(Records from a data collection)
--- START ---

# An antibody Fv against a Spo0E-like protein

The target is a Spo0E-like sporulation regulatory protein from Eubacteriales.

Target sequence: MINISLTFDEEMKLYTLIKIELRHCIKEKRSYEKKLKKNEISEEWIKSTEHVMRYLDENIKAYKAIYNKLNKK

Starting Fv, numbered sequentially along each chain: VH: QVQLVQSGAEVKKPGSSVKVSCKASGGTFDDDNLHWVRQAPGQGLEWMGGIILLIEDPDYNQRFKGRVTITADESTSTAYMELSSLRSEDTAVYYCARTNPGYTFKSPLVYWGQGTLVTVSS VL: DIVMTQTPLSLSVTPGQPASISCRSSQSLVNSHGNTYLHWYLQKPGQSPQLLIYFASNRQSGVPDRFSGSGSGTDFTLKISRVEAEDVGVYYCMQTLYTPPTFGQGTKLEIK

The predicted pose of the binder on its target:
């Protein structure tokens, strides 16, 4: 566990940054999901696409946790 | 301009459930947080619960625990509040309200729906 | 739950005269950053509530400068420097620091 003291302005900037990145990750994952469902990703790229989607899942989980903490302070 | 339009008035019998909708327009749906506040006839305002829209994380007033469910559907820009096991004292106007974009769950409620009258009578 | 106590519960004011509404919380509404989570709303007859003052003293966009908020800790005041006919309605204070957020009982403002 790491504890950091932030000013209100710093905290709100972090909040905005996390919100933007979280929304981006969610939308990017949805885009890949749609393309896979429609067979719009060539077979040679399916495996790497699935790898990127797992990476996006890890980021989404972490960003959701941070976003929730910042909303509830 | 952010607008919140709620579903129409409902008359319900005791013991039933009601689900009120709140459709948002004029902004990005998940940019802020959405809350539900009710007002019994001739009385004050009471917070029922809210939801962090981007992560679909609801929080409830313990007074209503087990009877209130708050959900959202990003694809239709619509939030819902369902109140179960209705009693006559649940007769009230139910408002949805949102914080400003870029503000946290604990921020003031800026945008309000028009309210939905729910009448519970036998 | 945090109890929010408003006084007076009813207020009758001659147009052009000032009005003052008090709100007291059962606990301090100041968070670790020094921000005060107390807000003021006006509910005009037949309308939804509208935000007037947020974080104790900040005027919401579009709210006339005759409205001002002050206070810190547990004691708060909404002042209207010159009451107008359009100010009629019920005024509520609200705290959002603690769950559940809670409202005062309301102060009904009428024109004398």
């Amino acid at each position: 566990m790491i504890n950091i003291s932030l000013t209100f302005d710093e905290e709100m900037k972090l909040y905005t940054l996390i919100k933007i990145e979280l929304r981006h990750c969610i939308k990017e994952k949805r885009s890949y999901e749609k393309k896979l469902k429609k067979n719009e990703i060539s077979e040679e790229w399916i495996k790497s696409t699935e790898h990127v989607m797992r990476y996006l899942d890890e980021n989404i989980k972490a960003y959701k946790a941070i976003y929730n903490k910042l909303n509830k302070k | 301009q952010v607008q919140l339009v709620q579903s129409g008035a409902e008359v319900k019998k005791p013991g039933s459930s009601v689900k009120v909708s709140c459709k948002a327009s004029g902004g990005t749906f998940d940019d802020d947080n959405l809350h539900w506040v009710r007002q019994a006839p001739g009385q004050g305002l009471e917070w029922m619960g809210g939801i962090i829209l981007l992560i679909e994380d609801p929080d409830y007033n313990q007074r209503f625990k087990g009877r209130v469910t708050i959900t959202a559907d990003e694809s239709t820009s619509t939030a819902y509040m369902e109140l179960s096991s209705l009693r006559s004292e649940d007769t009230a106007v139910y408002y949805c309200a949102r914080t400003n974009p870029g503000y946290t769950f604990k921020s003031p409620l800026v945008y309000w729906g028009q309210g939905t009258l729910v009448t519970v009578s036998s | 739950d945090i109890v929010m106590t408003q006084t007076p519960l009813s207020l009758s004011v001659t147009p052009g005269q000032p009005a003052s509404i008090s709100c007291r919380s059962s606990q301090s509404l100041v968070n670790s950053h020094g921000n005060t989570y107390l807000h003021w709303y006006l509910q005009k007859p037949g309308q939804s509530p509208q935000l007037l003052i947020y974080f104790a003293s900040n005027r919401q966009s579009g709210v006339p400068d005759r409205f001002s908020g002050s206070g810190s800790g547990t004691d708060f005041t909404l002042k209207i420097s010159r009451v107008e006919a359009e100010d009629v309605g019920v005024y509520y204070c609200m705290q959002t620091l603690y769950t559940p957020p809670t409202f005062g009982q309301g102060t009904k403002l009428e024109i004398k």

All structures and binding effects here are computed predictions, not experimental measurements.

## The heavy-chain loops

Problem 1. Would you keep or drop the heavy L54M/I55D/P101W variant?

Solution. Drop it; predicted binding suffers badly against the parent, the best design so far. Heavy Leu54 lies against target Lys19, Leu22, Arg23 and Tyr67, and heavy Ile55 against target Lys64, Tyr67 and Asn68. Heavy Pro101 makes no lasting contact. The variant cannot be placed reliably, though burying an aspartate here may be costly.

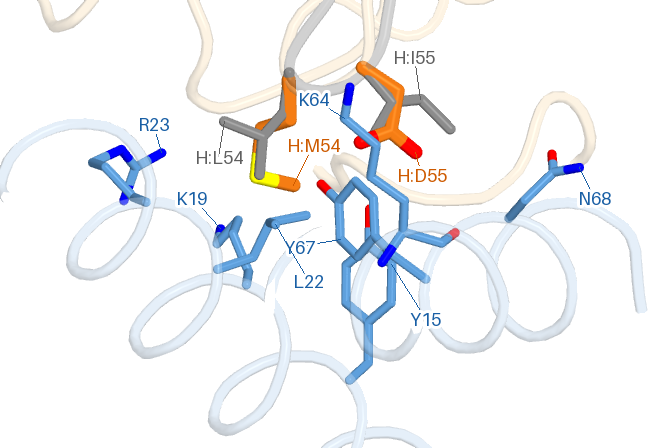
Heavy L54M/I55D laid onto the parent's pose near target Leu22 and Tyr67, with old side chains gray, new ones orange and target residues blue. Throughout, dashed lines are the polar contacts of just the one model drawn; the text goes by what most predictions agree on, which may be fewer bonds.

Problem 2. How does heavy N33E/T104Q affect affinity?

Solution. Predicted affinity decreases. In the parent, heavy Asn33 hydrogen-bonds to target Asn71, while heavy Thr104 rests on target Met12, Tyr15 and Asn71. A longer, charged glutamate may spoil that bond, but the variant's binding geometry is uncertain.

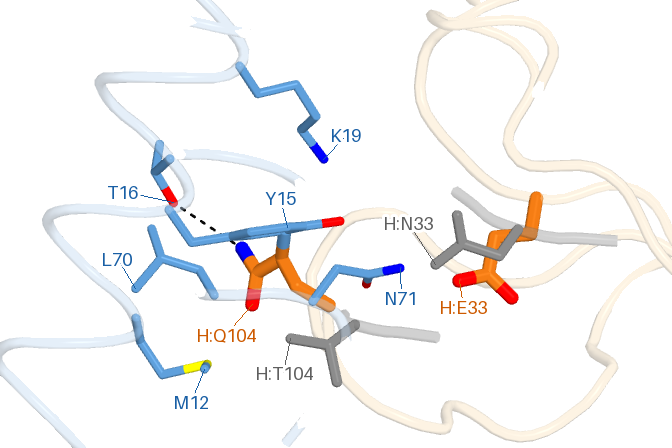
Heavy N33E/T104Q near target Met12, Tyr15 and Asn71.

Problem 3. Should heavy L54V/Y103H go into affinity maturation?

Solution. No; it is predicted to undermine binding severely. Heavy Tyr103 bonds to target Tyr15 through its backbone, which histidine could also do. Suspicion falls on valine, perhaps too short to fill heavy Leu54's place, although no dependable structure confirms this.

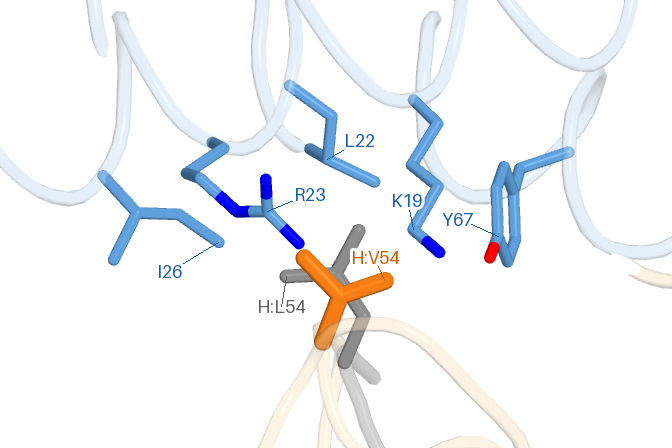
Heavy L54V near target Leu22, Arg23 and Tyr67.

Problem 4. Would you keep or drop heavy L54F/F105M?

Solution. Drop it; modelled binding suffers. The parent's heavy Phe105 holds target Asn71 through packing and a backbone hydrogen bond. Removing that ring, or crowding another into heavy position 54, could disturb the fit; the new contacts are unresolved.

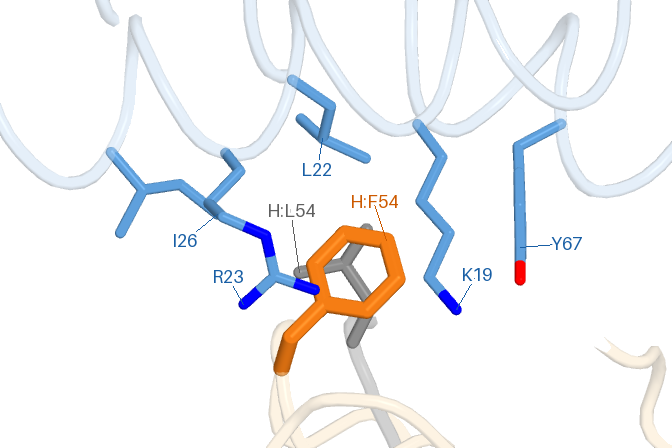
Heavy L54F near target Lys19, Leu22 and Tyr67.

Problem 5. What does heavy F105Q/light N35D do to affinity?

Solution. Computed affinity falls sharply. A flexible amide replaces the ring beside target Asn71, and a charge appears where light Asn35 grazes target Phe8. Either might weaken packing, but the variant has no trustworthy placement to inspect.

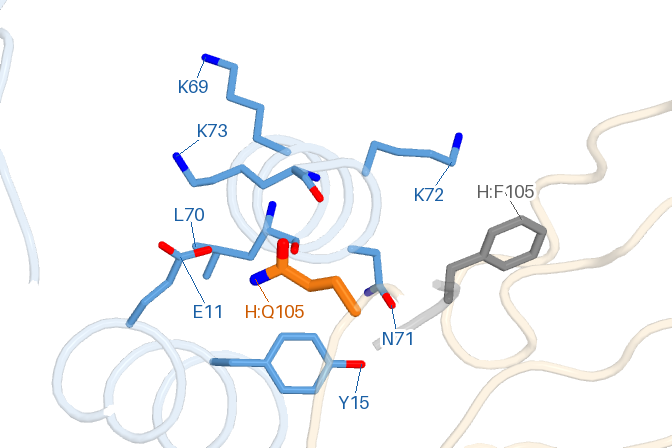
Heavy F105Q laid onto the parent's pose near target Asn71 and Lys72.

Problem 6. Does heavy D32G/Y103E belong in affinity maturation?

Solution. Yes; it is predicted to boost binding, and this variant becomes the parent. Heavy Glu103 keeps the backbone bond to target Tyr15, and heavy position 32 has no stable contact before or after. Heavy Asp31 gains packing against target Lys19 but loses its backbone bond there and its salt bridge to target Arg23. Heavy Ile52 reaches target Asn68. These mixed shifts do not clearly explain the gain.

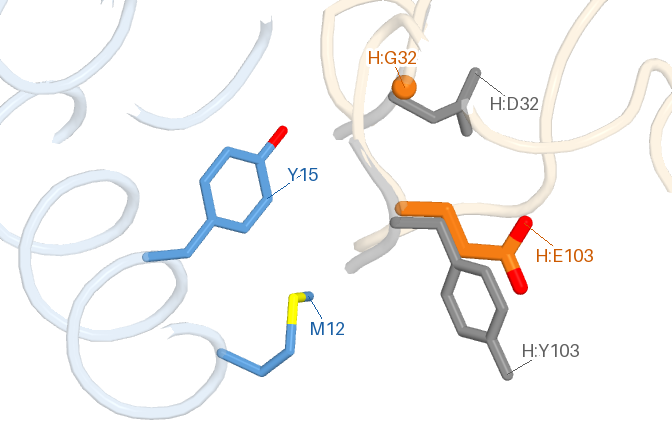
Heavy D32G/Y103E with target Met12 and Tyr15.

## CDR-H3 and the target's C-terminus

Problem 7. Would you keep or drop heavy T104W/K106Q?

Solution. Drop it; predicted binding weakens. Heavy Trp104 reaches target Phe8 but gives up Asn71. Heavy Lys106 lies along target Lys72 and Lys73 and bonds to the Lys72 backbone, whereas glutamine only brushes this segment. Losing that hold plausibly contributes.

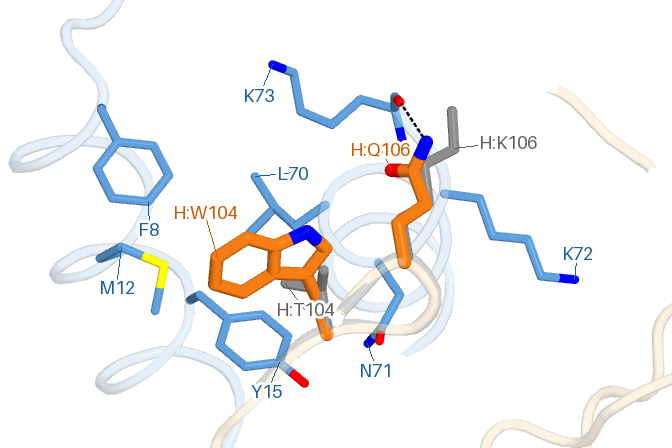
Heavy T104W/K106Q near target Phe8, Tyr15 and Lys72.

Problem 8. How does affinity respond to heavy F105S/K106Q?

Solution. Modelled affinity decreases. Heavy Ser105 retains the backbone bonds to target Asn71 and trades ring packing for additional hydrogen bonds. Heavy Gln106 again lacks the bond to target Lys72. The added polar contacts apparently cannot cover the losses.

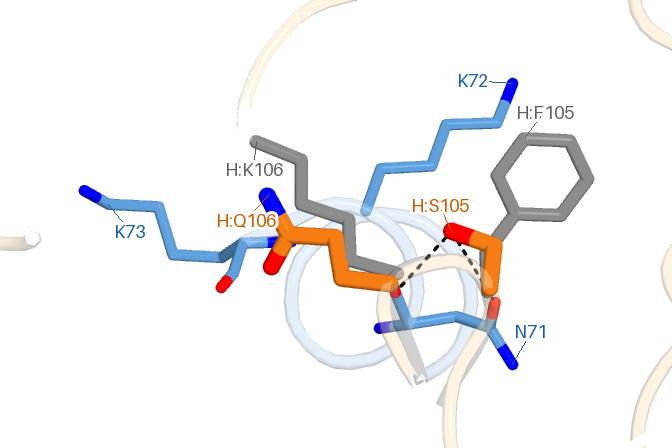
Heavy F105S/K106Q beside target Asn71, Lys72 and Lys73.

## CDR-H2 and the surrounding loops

--- END ---

**Task statement:** Copy back exactly the lines above from the one containing "Solution. Drop it; predicted binding weakens." through the one containing "Problem 8. How", and leave every picture behind.

**Output of the exercise:**
Solution. Drop it; predicted binding weakens. Heavy Trp104 reaches target Phe8 but gives up Asn71. Heavy Lys106 lies along target Lys72 and Lys73 and bonds to the Lys72 backbone, whereas glutamine only brushes this segment. Losing that hold plausibly contributes.

Heavy T104W/K106Q near target Phe8, Tyr15 and Lys72.

Problem 8. How does affinity respond to heavy F105S/K106Q?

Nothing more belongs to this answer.